Coming into the 2012 season, the Washington Nationals were a chic pick to improve upon last year and even contend for a playoff spot for some (I gave them top NL wildcard with 87 wins), especially in light of the added wildcard. On the heels of their 80-81 record a year ago, they added two big time arms in Gio Gonzalez and Edwin Jackson via trade and free agency, respectively. Perhaps even more importantly, they have Stephen Strasburg for most of the year (likely being capped around 160 innings) and Jordan Zimmermann for the entire season after his successful 161-inning return from Tommy John Surgery.
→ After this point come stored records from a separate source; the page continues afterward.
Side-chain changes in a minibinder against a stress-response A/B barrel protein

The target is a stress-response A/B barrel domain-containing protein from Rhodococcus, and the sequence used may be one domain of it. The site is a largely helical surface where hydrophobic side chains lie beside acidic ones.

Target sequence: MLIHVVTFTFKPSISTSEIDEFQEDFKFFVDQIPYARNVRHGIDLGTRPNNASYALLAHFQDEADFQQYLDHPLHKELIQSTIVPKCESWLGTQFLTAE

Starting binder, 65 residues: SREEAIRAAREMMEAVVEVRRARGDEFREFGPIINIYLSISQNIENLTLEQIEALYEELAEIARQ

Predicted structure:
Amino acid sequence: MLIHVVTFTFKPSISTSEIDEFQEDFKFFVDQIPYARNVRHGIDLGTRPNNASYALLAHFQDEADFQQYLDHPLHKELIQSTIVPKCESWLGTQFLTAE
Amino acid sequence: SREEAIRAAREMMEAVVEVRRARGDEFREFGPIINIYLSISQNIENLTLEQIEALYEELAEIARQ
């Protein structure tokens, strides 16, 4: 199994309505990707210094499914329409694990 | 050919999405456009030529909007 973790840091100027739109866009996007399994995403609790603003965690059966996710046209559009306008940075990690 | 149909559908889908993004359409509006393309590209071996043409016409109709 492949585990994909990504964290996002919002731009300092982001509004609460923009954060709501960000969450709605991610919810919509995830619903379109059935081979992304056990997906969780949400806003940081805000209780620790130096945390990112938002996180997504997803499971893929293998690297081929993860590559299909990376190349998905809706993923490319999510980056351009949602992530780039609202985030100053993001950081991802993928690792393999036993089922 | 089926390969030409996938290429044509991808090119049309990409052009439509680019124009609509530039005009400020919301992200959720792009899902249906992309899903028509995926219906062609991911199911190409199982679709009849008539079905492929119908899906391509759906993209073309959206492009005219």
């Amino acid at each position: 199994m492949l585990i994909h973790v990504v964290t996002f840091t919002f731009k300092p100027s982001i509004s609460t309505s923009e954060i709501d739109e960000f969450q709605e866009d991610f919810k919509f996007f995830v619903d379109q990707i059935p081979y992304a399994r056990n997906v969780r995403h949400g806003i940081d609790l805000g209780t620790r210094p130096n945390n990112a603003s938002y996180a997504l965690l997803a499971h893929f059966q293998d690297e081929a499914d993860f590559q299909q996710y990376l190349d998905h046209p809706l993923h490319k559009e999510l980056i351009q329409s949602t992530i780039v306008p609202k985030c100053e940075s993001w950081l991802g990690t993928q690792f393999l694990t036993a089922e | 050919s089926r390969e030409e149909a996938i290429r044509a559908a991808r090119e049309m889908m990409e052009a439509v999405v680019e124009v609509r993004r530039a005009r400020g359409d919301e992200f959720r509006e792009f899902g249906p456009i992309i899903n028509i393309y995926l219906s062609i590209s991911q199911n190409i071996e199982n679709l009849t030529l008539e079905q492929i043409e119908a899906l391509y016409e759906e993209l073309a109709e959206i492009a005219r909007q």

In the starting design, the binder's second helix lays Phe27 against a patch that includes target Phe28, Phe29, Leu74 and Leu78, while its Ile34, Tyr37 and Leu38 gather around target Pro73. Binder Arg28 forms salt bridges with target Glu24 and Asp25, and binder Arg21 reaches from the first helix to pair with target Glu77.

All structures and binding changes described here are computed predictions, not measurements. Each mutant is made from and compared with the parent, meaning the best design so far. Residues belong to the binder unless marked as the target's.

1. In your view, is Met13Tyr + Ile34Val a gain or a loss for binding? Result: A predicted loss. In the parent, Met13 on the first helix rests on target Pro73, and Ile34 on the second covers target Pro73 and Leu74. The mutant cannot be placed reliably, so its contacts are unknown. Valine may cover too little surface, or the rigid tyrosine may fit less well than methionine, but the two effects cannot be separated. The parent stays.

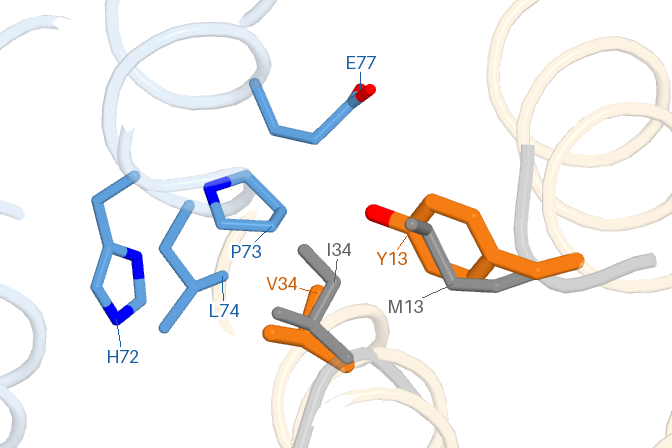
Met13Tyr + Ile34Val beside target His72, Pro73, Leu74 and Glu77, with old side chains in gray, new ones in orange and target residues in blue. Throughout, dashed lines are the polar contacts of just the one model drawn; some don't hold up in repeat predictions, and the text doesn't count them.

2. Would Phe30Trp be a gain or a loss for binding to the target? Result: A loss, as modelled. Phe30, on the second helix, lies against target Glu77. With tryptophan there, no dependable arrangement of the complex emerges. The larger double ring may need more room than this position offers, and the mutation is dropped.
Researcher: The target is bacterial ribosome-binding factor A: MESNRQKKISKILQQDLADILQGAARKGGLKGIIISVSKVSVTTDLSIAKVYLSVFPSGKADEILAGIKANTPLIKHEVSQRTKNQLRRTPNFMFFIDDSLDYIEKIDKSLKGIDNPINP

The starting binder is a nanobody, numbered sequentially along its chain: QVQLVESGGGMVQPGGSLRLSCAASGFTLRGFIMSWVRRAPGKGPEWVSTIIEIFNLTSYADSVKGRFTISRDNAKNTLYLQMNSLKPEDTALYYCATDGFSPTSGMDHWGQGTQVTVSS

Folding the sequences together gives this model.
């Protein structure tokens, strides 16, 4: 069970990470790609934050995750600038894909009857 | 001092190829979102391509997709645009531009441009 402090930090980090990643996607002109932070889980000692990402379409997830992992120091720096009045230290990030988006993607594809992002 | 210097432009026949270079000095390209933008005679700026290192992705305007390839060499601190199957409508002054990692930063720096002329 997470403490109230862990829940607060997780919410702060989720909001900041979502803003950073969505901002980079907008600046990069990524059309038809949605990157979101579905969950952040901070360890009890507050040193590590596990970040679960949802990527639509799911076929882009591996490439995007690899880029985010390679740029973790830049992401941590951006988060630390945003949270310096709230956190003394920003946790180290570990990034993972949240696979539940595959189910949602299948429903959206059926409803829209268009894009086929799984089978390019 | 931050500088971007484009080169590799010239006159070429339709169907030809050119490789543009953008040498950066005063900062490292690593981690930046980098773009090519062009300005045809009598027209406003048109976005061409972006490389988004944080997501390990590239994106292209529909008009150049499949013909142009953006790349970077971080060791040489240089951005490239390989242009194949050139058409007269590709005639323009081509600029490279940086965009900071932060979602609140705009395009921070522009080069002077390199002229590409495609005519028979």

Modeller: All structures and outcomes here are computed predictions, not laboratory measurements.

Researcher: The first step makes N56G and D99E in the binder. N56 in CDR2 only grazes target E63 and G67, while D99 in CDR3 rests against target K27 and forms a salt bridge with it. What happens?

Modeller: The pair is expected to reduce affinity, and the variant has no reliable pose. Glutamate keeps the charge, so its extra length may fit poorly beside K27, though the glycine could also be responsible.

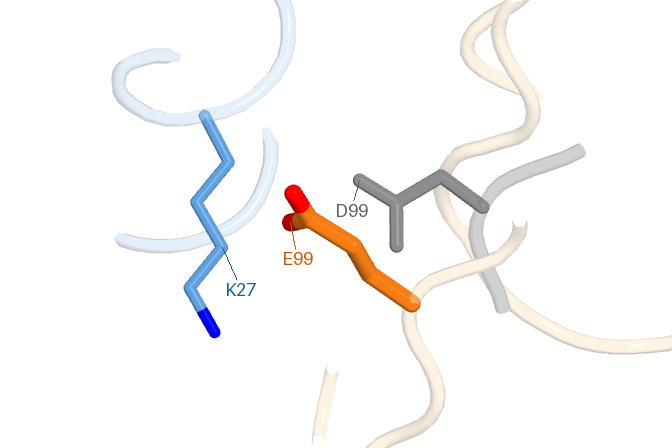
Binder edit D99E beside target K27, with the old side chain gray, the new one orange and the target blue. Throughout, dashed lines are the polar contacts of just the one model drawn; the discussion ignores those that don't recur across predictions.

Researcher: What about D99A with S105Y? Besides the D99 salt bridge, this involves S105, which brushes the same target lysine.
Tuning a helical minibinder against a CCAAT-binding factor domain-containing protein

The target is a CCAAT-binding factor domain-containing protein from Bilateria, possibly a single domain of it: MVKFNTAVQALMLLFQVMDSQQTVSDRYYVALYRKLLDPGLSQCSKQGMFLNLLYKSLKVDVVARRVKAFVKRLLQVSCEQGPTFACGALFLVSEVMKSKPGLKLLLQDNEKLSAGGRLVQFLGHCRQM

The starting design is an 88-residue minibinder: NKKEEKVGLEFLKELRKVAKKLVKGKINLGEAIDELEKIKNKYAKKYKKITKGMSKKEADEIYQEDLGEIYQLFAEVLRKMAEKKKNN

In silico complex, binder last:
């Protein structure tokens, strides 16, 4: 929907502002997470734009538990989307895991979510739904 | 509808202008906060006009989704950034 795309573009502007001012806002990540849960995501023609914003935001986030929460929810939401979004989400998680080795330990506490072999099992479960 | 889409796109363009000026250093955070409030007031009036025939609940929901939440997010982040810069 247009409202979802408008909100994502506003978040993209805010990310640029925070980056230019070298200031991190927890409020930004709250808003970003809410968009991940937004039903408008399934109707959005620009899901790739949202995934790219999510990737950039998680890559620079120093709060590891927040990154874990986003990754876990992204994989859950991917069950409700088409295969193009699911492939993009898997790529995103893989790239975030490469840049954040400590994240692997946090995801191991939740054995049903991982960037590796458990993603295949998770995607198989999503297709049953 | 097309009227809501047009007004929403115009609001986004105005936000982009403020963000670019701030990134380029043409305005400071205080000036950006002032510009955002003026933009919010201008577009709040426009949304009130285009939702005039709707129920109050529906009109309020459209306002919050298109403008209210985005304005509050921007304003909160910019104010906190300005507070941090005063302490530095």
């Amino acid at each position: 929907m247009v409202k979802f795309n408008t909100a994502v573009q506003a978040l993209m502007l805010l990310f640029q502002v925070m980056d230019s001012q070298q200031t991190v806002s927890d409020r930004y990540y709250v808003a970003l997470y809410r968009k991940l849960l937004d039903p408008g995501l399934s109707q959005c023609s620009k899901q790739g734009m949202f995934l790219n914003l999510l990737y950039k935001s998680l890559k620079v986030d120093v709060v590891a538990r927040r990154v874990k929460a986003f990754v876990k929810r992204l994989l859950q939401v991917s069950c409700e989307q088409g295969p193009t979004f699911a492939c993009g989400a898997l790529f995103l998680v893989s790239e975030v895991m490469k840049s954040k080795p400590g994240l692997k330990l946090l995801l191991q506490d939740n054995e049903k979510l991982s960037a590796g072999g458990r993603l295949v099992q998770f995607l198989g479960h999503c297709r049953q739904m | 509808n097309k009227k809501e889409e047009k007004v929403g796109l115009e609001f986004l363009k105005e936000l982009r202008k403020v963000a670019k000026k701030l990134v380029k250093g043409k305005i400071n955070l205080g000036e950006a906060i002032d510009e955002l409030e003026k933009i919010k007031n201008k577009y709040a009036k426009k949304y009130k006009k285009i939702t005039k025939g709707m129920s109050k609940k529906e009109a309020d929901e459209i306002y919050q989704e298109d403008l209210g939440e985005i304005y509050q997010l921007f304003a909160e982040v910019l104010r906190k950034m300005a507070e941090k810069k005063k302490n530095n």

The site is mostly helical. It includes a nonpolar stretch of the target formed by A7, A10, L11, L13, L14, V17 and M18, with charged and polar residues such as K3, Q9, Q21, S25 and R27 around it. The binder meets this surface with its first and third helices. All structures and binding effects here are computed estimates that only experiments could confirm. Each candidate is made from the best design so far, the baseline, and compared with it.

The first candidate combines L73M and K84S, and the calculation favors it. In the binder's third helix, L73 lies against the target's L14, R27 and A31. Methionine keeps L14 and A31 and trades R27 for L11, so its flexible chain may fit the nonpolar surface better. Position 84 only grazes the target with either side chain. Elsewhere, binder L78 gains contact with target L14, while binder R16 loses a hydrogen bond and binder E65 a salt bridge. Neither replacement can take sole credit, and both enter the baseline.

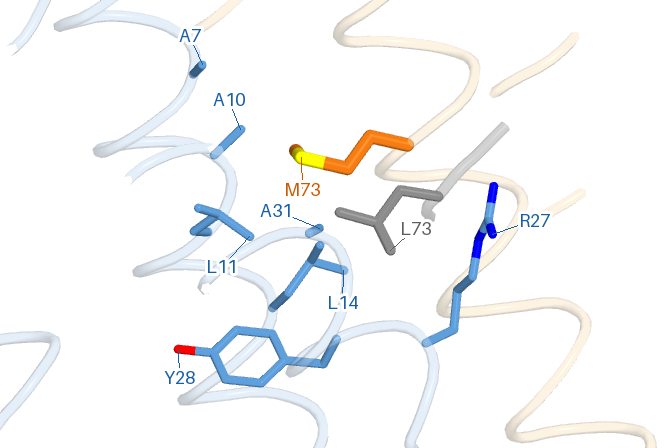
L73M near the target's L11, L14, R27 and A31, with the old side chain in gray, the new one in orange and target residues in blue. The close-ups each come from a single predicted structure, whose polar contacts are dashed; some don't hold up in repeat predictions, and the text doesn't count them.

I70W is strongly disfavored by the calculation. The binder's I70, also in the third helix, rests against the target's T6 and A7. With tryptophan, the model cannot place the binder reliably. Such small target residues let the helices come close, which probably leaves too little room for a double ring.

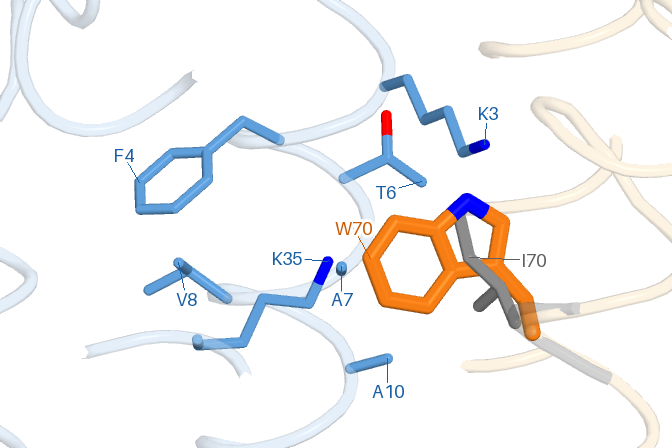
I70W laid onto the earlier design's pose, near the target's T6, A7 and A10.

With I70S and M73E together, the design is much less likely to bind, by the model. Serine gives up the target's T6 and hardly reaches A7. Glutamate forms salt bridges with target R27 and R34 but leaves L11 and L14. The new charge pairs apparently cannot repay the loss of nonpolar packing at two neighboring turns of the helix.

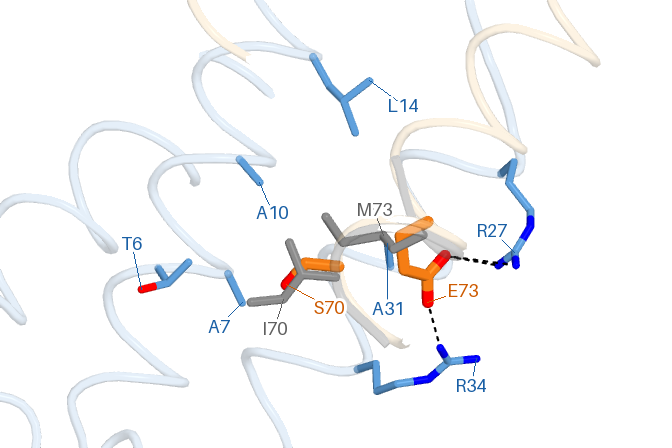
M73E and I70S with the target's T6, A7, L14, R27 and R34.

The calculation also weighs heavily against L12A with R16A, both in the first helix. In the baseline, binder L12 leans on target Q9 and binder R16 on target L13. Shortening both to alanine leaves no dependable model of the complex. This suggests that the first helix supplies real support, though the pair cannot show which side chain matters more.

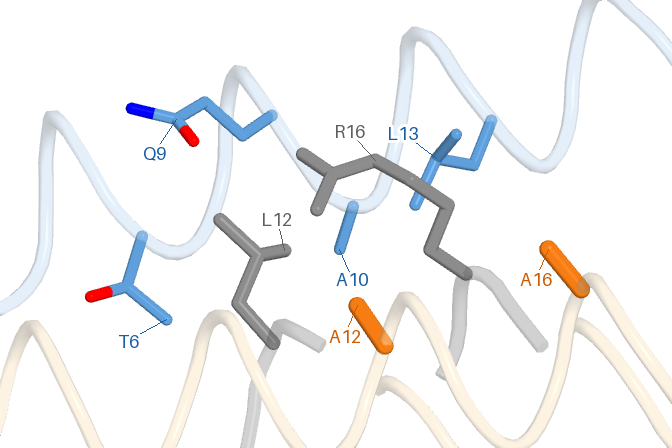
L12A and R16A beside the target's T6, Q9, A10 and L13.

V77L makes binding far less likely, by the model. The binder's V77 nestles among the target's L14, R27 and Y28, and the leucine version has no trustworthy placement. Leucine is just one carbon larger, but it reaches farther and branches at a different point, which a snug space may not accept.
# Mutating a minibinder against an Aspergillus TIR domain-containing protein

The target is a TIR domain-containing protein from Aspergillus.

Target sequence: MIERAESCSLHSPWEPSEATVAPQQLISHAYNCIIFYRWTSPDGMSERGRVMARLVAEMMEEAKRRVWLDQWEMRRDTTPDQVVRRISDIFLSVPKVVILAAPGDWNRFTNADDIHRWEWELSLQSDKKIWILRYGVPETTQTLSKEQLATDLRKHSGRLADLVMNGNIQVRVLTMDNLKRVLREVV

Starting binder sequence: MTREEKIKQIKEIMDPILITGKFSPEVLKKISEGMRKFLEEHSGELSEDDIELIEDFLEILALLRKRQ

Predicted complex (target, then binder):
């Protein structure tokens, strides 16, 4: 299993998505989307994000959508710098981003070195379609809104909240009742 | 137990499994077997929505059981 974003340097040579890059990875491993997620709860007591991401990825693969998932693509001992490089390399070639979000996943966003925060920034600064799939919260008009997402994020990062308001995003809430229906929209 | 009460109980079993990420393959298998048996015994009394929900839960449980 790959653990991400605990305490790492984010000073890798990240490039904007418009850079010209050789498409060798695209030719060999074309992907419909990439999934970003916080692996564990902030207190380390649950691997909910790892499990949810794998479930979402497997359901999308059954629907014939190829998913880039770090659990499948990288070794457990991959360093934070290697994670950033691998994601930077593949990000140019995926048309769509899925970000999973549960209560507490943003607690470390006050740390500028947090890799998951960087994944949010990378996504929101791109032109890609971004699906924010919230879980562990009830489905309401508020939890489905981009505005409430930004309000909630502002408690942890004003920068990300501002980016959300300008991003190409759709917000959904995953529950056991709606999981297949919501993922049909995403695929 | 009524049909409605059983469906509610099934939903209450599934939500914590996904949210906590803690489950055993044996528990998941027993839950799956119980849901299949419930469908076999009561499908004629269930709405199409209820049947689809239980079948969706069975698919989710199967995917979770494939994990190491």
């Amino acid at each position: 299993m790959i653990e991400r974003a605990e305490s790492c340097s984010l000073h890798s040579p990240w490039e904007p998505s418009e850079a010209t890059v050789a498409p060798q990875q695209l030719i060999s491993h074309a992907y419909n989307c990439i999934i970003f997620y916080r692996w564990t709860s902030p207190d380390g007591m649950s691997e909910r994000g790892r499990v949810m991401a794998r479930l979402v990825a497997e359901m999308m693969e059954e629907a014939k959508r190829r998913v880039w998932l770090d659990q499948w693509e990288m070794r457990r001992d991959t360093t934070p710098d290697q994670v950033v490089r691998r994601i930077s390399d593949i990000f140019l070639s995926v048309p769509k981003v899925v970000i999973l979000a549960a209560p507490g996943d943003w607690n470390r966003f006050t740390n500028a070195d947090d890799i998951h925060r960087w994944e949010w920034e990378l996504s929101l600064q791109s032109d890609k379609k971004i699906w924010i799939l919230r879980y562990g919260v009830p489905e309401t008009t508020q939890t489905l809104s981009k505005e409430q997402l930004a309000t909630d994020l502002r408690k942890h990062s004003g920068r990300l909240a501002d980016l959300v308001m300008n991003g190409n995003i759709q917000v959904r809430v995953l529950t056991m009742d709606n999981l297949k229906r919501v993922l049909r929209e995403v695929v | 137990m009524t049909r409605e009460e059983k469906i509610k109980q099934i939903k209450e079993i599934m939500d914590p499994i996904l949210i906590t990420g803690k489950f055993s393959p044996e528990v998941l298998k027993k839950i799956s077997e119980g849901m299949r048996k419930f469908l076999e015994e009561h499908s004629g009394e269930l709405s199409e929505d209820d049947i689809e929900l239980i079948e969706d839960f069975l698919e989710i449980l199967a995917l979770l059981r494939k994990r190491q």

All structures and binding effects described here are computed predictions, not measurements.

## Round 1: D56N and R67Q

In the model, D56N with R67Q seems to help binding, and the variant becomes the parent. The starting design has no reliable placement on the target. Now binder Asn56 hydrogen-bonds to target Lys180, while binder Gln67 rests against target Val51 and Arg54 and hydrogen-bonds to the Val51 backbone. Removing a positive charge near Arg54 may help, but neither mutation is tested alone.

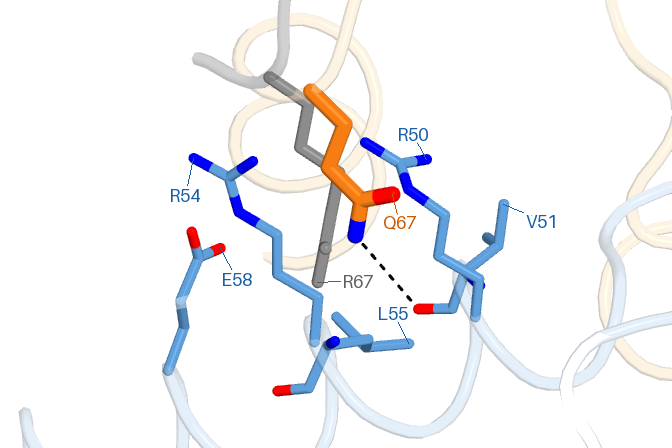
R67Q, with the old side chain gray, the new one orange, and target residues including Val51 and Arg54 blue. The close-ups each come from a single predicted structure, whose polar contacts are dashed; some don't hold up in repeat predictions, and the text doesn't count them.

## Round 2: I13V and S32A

Zimmermann, a big time prospect in his own right though definitely a cut below Strasburg in terms of hype and pedigree, is building off of a solid foundation with 284 innings under his belt coming into the year during which he has posted a 3.84 ERA, 1.23 WHIP, 7.7 K/9 and 3.5 K/BB. With the reins off in terms of an innings limit, he is poised for a breakout in what should be his first full season of action. He is off to great start already with a 1.29 ERA, 0.71 WHIP and 5.0 K/BB in his 21 innings spread across three starts (he has exactly three 7-inning, 1-run outings).
The gaudy 5.0 K/BB rate catches the eye, but it is spurred by his allowing just two walks (0.9 BB/9) as his 4.3 K/9 is far from special. The first thought when strikeouts are down against expectations or track record is to check velocity, but Zimmerman’s fastball velocity is exactly the same as last year’s at 93.4 MPH so there is nothing amiss in that realm. In lieu of the strikeouts, he is inducing plenty of weak contact with a sky-high 52% groundball rate off of which batters have a meager .121 batting average. We saw something like this from him last April when he had a 4.3 K/9 while posting his best groundball rate of any month at 45% in 30 innings.
In fact, his two best groundball months were easily his worst strikeout months by a significant margin. In June, he had a 41% groundball rate while striking out just 5.7 K/9. In the other months (excluding April), his strikeout rate was 8.1 or better while the groundball rate failed to top 37%. Can he get back to inducing groundballs and missing bats simultaneously? In the first 23 starts of his career spanning 2009-2010, he had an 8.8 K/9 with a 46% groundball rate so he has the ability to combine the two skills.
A sharp difference early on has been his curveball and Zimm’s ability to generate swings-and-misses with it. In 2011, he was at a 15% swing-and-miss rate with it and for his career coming into 2012, he was at 21%. The curve has definitely been his knockout finisher in the past. This year he has just a 7% swing-and-miss rate on his bender due in large part to batters laying off of it as he tries to get them to chase out of the zone. Just 29% of his benders have even hit the zone compared to a healthy 51% coming into this season.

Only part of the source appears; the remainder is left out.